Being in Phoenix, I'm very familiar with the hot shut-down and rough re-start problem. You can't really do much to lessen the heat under the hood after shut-down (even running an electric fan doesn't do much) but you can take a good look at your floats and float bowl fuel level so that the fuel does not expand out your vents or jets. If you haven't replaced your floats in a long time, just do it, needle valves (or Grose jets) as well, Its all cheap and easy to do. Adjust the jets with shims to get the fuel level down a bit in the bowl (but not too low!) and I'll bet your "vapor lock symptoms" will greatly lessen. Keep in mind that newer floats are non-adjustable and newer Grose jets can be problematic. Many people have found joy in Joe Curto's needle valves (check archives).

'69 BGT

Mike King

Lowering the fuel level in the float chambers, is not to be rcommended. The low pressure venturi has to pull the fuel from the float chamber. For the carb to work properly it needs fuel at the correct height in the jet tube.

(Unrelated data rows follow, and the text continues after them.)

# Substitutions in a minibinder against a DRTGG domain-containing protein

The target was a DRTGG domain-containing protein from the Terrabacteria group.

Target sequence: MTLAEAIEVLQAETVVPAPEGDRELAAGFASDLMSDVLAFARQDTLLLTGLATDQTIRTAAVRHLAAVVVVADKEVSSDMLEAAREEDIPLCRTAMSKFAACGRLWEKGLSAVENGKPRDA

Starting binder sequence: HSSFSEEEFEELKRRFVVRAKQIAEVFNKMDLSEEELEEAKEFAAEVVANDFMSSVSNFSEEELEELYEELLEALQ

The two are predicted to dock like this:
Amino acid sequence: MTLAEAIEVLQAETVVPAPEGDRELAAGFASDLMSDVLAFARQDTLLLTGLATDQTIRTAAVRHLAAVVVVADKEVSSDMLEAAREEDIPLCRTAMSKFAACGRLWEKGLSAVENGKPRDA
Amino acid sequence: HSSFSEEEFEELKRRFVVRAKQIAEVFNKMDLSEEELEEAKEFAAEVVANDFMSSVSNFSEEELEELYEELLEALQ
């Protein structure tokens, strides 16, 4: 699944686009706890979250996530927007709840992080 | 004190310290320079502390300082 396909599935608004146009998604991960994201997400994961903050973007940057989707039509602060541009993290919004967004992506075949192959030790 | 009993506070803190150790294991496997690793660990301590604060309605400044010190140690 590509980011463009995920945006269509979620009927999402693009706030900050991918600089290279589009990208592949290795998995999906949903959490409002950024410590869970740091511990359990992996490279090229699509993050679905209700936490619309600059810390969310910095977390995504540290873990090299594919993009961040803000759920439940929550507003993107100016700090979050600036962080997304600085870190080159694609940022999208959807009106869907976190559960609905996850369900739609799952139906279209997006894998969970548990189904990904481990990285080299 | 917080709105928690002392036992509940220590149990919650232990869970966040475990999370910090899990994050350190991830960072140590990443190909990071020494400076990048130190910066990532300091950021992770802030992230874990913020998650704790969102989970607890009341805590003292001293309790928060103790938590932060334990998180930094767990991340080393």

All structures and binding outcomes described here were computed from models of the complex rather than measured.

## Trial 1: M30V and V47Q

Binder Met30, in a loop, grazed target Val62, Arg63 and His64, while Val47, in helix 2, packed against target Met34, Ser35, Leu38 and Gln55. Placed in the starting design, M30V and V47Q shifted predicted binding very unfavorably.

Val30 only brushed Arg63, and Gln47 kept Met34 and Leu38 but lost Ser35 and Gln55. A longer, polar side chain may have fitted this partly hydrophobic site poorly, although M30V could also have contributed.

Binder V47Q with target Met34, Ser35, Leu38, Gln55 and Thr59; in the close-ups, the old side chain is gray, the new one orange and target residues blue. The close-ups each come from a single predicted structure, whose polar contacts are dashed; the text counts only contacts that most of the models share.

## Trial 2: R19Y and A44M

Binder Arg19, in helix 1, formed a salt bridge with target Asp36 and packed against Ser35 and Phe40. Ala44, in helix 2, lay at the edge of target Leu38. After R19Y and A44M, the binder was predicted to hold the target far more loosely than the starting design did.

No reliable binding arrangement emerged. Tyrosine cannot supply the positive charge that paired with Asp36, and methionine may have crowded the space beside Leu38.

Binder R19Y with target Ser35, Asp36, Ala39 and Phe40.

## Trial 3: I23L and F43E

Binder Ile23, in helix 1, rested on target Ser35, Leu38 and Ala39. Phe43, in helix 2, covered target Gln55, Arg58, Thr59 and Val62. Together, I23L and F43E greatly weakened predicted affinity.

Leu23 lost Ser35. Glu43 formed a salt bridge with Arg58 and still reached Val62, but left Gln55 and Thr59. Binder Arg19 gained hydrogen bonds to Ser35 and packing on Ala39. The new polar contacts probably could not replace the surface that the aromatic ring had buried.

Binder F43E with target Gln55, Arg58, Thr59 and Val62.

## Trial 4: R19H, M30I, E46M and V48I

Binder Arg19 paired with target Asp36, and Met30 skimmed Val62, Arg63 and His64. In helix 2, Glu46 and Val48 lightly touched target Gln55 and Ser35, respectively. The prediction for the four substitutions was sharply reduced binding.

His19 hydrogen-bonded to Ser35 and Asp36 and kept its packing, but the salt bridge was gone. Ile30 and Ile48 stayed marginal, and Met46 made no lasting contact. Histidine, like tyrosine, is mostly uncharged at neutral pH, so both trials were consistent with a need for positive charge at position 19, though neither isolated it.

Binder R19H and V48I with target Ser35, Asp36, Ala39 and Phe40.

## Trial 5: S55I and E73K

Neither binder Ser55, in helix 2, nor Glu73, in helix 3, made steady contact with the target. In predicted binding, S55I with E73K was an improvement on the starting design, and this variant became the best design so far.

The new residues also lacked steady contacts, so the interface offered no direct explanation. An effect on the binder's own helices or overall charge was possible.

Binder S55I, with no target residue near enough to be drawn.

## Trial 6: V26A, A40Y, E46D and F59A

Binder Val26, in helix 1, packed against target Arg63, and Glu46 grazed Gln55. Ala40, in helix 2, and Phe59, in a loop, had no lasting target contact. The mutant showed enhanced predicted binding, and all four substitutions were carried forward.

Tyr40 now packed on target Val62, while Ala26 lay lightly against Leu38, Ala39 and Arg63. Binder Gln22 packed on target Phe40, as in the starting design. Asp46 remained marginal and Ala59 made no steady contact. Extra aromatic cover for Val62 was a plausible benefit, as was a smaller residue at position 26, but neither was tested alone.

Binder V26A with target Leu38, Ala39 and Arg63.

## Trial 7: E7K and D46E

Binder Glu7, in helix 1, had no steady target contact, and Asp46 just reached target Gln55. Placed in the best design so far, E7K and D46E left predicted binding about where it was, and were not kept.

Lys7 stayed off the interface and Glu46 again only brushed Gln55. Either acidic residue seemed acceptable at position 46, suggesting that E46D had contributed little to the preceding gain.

Only set the float within the, manual stated, tolerences. Both HS's and HIF's are adjustable either with shim washers or bending the brass tab. Louvres are alright, but they do let water in when the car is standing, hence I don't like them. If you want louvers put them in the inner wing!
By the way I drive a V8 modified B Roadster, with rear bonnet seal removed, haven't noticed a "fume" problem with hood down (which is most of the time). But there again my crankcase ventilation is properly sorted AND I have RV8 style header exits!